Read all about it here. Though I did and I'm still a bit confused as to just how much Landseer added to the mix. The painting currently hangs in the Victoria and Albert Museum in London.
The Room in Which Shakespeare Was Born by Henry Wallis.
And by the way...
I recently tried to watch ANONYMOUS, a film released last year about the possibility of Shakespeare's plays NOT having been written by him but by the Earl of Oxford. Shakespeare, according to this preposterous screenplay, comes into his legendary fame by the back door, in a sort of lightning striking a dolt type of thing. For in this movie, Shakespeare is very much a dolt. Make no mistake. That is the point of this smug disaster of a film. Oxford MUST have written the plays since Shakespeare was just a stupid clod.

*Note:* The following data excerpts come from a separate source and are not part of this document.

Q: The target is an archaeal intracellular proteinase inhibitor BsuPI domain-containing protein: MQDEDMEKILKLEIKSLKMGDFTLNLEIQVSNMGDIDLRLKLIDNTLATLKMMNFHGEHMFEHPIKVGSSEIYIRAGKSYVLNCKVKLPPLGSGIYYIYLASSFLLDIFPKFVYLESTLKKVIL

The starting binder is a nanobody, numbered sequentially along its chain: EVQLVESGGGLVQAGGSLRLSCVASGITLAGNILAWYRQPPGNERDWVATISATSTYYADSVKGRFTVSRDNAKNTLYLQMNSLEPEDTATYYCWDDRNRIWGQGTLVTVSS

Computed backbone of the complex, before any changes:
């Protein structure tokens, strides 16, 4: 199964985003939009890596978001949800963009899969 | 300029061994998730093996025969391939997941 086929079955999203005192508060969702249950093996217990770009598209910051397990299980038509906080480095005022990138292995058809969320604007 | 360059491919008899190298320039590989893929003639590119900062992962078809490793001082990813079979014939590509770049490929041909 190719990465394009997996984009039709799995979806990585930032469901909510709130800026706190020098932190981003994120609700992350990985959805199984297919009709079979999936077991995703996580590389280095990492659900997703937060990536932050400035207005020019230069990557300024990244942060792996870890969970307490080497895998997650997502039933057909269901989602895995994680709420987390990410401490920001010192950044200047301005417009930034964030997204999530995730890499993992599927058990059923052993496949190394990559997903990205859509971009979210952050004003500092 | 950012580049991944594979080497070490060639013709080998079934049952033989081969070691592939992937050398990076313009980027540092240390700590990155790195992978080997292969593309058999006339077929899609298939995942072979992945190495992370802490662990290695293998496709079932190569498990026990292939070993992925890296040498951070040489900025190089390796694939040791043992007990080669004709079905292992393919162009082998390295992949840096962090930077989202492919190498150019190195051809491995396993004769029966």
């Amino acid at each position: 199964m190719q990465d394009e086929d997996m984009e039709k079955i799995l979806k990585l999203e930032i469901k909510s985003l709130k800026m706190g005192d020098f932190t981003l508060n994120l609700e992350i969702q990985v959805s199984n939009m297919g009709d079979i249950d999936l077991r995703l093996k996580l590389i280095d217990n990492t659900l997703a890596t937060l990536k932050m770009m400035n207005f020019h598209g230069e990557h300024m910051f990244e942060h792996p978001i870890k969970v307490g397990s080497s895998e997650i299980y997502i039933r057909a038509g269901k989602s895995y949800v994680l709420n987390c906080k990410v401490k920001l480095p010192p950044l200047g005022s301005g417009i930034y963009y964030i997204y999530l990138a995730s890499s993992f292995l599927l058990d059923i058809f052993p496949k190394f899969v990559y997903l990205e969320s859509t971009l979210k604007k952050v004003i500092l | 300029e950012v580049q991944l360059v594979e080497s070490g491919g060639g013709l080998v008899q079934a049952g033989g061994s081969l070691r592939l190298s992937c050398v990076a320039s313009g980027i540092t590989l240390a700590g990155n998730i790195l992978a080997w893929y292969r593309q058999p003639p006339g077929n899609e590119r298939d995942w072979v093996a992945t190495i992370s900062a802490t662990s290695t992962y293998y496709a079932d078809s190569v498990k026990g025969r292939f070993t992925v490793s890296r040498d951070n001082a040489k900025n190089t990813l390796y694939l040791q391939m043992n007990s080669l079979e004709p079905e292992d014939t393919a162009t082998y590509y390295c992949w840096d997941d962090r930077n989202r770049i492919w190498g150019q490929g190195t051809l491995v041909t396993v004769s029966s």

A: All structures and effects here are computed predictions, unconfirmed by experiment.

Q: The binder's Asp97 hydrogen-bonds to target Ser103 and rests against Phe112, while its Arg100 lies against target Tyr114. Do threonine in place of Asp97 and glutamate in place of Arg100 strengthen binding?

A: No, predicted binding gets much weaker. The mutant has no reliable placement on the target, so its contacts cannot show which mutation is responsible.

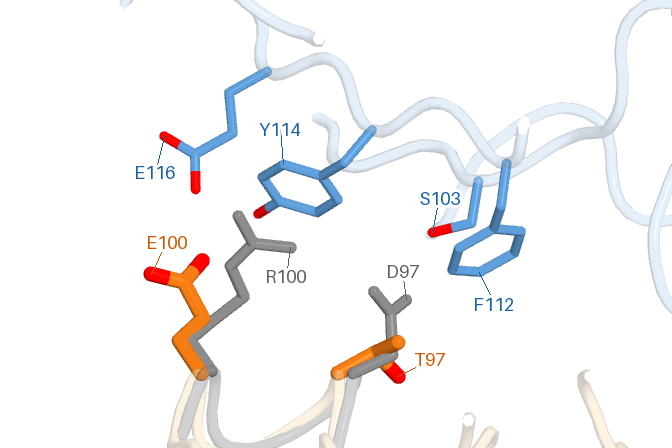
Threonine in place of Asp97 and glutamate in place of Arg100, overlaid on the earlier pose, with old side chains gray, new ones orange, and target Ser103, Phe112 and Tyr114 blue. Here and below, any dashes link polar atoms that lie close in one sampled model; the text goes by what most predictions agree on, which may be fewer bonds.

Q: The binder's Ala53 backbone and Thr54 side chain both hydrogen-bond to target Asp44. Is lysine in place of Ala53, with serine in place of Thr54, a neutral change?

Oxford keeps 'his' manuscripts gathering dust, stored in a dark room where, apparently, they languish waiting for the obnoxiously acerbic Earl to find an opportunity to thrust them onto an unsuspecting public.
When the moment is ripe,the plays' authorship is supposed to go to Christopher Marlowe, but Marlowe is simply too physically and morally uncoordinated to grab the reins. Hence, the sudden ascendancy of a no account actor, Will Shakespeare.
The whole pretense is necessary because people of Oxford's titled ilk do NOT write plays, at least, not so anybody of consequence knows about it.
Ladies and gentlemen, I got about fifteen or twenty minutes into this mish-mash before I simply gave up, shut down the dvd player, re-packaged the film and shipped it back from whence it had come: Netflix.
The ANONYMOUS screenplay by John Orloff is so disoriented, the film itself so ungainly that you sit there stupefied not only by the dialogue but by the on-screen situations. This is a Roland Emmerich film - isn't he supposed to be some high-toned movie mucky muck? Yegads, what an abomination!
Now look, I am willing to consider the idea that Shakespeare might not have written his plays (I don't believe it, but I'm willing to suspend disbelief if the film or book is good enough) so that wasn't what turned me off this gigantic botch of a movie.
So what did turn you off, Yvette?
It was the sheer mind-boggling, incoherent movie-making. That's all.
On a side note: It seems to me that what all the Shakespeare naysayers apparently forget when dissing the Bard of Avon is this: the serendipity of genius striking willy-nilly.
Ha! Willy-nilly. Just got it.
This movie poster is actually better than the movie.